A VOLUME AND SURFACE SOURCE INTEGRAL FORMULATION FOR ELECTROMAGNETIC SCATTERING FROM PRINTED-CIRCUIT ANTENNAS

In recent years, printed circuit antennas have become very useful in phased array antennas. These antenna array-elements consist of three-dimensional distributions of dielectric substrates and conductors. An explicit model of these microstrip and strip-line element geometries is needed for predicting their radiation and scattering characteristics. The near electric field of a dielectric body is primarily produced by the bound charge residing on the surface. An accurate near field model is obtained through the use of this bound charge density. The polarization current induced in the dielectric is expanded in terms of divergence-free expansion functions which produce surface change doublets.
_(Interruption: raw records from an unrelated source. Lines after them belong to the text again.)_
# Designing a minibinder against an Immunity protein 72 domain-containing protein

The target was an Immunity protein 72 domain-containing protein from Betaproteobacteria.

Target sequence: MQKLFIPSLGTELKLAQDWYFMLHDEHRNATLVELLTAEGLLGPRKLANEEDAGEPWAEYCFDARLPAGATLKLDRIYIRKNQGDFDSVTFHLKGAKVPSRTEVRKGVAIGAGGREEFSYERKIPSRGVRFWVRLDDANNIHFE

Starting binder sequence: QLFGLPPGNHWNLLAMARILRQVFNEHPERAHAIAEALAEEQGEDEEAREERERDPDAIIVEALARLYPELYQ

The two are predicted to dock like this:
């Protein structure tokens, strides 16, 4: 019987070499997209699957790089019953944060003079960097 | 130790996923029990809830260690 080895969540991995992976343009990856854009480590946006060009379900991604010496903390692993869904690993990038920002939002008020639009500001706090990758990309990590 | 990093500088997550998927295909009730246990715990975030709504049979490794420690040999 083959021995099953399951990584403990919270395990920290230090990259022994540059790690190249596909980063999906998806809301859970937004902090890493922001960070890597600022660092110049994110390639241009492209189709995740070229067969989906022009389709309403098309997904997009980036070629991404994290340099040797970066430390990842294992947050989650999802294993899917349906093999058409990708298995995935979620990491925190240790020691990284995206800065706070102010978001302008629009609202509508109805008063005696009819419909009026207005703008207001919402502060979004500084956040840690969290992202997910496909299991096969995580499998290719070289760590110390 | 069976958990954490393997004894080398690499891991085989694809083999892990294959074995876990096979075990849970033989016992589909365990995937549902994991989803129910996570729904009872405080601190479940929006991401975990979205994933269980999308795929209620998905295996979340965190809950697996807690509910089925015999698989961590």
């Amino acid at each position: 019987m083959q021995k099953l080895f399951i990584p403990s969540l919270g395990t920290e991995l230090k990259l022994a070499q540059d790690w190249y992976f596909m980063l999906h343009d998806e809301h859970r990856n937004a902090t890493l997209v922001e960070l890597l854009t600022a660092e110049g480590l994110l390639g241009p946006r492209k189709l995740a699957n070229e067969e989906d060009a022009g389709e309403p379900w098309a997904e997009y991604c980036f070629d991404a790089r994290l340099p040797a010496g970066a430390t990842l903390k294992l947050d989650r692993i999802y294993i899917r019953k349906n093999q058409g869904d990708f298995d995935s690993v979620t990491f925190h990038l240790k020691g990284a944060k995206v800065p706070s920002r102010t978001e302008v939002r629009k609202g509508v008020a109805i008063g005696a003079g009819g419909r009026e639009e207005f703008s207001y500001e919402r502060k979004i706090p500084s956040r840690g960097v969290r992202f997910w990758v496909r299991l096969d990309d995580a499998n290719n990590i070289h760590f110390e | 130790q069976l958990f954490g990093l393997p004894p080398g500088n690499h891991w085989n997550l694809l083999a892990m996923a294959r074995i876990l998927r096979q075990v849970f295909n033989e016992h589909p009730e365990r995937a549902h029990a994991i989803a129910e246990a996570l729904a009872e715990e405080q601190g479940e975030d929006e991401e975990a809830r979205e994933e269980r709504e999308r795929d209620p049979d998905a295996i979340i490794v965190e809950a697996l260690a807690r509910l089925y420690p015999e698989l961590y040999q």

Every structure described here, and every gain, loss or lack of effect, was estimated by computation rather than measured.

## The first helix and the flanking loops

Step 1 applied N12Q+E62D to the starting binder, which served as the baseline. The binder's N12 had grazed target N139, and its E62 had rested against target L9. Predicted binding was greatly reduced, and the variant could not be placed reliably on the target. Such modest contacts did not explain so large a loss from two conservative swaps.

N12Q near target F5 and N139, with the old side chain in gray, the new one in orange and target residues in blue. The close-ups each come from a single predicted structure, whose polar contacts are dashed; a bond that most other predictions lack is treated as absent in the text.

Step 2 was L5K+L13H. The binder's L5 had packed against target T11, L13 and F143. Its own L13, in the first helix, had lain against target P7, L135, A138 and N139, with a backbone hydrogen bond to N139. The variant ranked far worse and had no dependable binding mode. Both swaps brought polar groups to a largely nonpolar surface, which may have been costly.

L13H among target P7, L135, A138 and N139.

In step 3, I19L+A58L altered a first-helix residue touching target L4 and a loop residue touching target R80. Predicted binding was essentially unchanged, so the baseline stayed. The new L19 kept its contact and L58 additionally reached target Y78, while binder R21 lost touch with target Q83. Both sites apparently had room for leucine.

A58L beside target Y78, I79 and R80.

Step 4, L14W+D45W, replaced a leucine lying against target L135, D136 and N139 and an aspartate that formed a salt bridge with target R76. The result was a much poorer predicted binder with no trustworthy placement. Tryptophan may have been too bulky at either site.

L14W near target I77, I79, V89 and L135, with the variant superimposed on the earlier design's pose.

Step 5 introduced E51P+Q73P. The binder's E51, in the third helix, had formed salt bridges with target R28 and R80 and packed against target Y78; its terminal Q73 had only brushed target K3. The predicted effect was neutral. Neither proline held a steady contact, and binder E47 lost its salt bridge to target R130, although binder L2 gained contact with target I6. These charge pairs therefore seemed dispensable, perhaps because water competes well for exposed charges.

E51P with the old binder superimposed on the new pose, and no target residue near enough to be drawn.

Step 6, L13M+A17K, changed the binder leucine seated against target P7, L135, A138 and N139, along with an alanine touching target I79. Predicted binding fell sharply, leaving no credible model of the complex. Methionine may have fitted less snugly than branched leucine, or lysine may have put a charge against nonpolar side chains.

An integral equation is obtained where differentiation in the scalar potential term is avoided through use of a vector identity, the equation of continuity, and the divergence theorem. This paper presents a volume integral formulation in conjunction with a method of moments solution for electromagnetic scattering from two- and three-dimensional homogeneous dielectric printed circuit substrates. The theory for printed circuits consisting of dielectric substrates and conducting surfaces is also presented. The TE scattering from a dielectric cylinder and a dielectric sheet are computed and compared to other numerical results. The results for electromagnetic scattering from a three-dimensional dielectric cube are also shown and compared to other results.